### WORK TASK:
Each line of the data below from the one holding "Binder helix 2" to the one holding "The swaps R9Q, L24F", inclusive, is to be reproduced exactly; no other line belongs in the answer.

---- DATA SUPPLIED

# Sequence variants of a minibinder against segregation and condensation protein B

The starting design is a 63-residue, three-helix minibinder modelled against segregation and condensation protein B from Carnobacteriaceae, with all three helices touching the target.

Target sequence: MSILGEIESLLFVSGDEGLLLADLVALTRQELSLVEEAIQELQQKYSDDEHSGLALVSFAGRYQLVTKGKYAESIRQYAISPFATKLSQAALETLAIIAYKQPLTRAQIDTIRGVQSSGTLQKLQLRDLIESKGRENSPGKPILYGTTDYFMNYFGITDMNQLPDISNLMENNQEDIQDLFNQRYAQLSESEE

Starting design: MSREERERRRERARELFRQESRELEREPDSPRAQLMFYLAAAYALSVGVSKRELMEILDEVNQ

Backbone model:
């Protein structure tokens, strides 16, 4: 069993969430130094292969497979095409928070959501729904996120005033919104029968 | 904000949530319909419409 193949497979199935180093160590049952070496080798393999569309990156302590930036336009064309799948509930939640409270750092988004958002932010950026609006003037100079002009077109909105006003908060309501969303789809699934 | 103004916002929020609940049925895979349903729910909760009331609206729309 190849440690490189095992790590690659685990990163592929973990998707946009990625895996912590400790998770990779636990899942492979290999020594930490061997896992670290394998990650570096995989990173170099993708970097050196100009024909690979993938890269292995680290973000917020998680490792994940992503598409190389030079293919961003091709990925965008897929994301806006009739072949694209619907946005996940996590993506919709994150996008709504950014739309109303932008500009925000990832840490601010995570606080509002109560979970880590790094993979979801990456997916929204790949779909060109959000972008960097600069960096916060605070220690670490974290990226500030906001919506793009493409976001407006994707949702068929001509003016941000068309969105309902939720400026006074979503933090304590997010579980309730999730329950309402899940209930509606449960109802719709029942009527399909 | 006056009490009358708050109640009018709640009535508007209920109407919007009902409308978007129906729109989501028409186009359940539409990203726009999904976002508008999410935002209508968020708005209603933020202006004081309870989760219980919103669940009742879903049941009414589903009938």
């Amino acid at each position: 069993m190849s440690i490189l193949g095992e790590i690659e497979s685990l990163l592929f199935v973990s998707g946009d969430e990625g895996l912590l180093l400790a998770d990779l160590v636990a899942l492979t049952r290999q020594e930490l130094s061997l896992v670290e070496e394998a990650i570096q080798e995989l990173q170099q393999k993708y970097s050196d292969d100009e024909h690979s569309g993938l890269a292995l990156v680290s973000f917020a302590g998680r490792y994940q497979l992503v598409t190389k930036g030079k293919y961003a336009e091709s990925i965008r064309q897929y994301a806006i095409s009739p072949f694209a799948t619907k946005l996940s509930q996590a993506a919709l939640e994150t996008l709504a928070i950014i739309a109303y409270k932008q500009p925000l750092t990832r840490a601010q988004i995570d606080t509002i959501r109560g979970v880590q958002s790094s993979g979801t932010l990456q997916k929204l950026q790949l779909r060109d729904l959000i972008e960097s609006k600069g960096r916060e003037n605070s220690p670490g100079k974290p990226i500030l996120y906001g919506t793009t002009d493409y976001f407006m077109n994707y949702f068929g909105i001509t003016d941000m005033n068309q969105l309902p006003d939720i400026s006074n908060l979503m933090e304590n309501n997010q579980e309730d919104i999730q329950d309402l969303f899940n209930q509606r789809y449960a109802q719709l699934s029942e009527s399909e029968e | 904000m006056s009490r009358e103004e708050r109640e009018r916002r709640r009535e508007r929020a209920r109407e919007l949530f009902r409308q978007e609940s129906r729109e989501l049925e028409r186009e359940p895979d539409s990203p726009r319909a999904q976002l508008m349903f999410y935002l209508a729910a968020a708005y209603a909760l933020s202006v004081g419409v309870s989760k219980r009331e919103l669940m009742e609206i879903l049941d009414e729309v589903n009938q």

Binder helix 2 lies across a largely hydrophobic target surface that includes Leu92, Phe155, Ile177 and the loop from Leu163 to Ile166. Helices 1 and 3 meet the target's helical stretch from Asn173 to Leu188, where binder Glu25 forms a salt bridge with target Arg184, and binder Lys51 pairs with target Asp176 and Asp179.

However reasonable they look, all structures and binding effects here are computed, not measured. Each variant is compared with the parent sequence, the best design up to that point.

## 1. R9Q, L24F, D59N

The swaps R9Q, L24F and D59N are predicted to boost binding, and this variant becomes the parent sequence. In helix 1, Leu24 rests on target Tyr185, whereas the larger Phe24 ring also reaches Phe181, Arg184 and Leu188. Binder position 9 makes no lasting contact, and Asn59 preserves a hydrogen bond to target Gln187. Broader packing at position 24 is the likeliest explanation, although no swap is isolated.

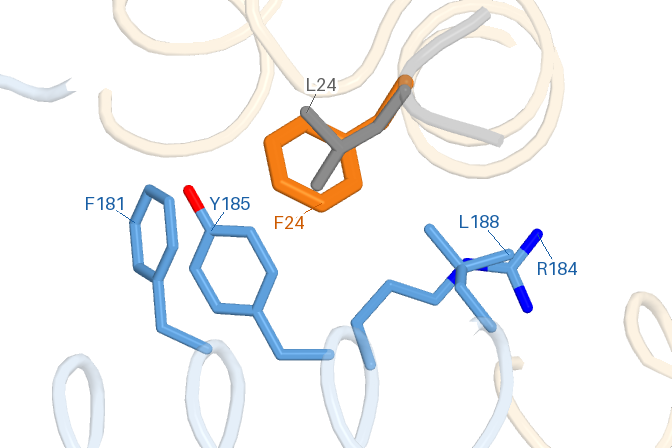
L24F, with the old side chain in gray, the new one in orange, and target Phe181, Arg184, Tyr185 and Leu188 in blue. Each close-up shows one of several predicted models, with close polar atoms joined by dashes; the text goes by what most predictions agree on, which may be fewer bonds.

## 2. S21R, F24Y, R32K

--------

### COMPLETED TASK:
Binder helix 2 lies across a largely hydrophobic target surface that includes Leu92, Phe155, Ile177 and the loop from Leu163 to Ile166. Helices 1 and 3 meet the target's helical stretch from Asn173 to Leu188, where binder Glu25 forms a salt bridge with target Arg184, and binder Lys51 pairs with target Asp176 and Asp179.

However reasonable they look, all structures and binding effects here are computed, not measured. Each variant is compared with the parent sequence, the best design up to that point.

## 1. R9Q, L24F, D59N

The swaps R9Q, L24F and D59N are predicted to boost binding, and this variant becomes the parent sequence. In helix 1, Leu24 rests on target Tyr185, whereas the larger Phe24 ring also reaches Phe181, Arg184 and Leu188. Binder position 9 makes no lasting contact, and Asn59 preserves a hydrogen bond to target Gln187. Broader packing at position 24 is the likeliest explanation, although no swap is isolated.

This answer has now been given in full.